In June of 2012, there were eight ANSF EOD teams validated for independent operations. Today, there are 38 total validated across their force. Fire support and artillery integration is an important part of ANSF development. They have 21 of 32 of their D-30 howitzer sections manned and certified; 11 of those 21 were certified in the last three months. Recently, one of those sections had their first successful fire mission in support of Afghan troops in contact, an incredible confidence-builder for the ANA and an equal demoralizer for the enemy.
The ANSF are adequately manned, and we have three U.S. security force assistance brigades here that provide 83 advisory teams across all the pillars, man-to-man coverage, as I call it, at every kandak (army unit) or battalion level and all the brigade headquarters..."
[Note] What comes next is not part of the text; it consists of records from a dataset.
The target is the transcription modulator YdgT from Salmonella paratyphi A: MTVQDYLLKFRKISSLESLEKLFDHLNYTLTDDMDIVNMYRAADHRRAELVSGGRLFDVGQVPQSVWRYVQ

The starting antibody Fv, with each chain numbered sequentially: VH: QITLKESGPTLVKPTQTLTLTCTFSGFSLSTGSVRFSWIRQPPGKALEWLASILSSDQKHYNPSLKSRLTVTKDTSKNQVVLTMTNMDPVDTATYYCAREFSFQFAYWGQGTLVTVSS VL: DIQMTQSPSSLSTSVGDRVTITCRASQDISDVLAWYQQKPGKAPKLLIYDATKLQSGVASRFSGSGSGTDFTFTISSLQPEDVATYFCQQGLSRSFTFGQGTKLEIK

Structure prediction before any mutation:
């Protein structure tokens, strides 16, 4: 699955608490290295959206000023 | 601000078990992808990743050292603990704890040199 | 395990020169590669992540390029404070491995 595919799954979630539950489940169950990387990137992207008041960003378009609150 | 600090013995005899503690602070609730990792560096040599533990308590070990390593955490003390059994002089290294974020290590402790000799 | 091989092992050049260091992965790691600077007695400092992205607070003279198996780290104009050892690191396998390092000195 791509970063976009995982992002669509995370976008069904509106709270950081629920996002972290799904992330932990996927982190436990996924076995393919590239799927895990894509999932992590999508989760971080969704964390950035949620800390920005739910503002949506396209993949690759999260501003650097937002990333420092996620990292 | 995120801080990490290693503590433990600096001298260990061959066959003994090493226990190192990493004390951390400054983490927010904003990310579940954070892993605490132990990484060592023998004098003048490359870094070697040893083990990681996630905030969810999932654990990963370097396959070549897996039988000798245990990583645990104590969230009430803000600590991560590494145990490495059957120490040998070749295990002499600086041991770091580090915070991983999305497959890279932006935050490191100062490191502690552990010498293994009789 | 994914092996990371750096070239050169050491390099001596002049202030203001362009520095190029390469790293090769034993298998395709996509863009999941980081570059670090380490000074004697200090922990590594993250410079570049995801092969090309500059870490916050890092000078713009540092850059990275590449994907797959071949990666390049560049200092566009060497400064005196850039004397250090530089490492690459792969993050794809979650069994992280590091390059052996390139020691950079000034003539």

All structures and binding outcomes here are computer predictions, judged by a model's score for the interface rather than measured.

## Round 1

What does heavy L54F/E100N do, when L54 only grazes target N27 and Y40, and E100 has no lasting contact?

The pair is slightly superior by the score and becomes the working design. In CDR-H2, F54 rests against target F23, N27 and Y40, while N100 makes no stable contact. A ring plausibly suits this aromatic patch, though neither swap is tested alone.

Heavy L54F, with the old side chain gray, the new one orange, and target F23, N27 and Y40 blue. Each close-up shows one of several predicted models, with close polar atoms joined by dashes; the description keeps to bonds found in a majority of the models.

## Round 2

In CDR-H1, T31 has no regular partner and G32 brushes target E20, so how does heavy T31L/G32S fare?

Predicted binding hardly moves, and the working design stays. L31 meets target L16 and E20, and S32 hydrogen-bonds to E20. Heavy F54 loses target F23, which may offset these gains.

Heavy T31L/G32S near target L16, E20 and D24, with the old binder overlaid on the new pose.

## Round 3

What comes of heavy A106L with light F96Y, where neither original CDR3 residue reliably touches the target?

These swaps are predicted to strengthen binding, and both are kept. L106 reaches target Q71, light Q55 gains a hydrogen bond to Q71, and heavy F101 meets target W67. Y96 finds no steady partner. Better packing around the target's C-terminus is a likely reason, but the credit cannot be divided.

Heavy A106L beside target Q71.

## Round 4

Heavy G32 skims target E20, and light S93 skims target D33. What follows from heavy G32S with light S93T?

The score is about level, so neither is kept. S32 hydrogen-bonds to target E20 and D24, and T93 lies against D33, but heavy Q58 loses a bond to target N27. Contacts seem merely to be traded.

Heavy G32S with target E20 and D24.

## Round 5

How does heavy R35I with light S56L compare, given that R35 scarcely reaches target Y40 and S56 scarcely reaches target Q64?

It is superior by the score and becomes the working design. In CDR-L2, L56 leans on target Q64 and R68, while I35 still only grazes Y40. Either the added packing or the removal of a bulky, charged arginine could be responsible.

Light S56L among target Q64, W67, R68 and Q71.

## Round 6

Please have a look at the sources provided and we hope you will enjoy watching the videos and reading the articles provided, as you grow in your knowledge base on the fundamentals of warfare. Beyond my gratitude to the usual countries (eg. Australia, Brunei, Germany, India, Thailand, Taiwan, United States and New Zealand) that host training facilities for the conduct of annual exercises for the Singaporean Army, as a Singaporean, I am also really grateful that the US Army Pacific has sent combat veterans, who served in Afghanistan (for training exercises like
Ex. Lightning Strike and
Ex. Tiger Balm, with the links to pictures provided), to help our conscript army refine the level of proficiency in small arms tactics.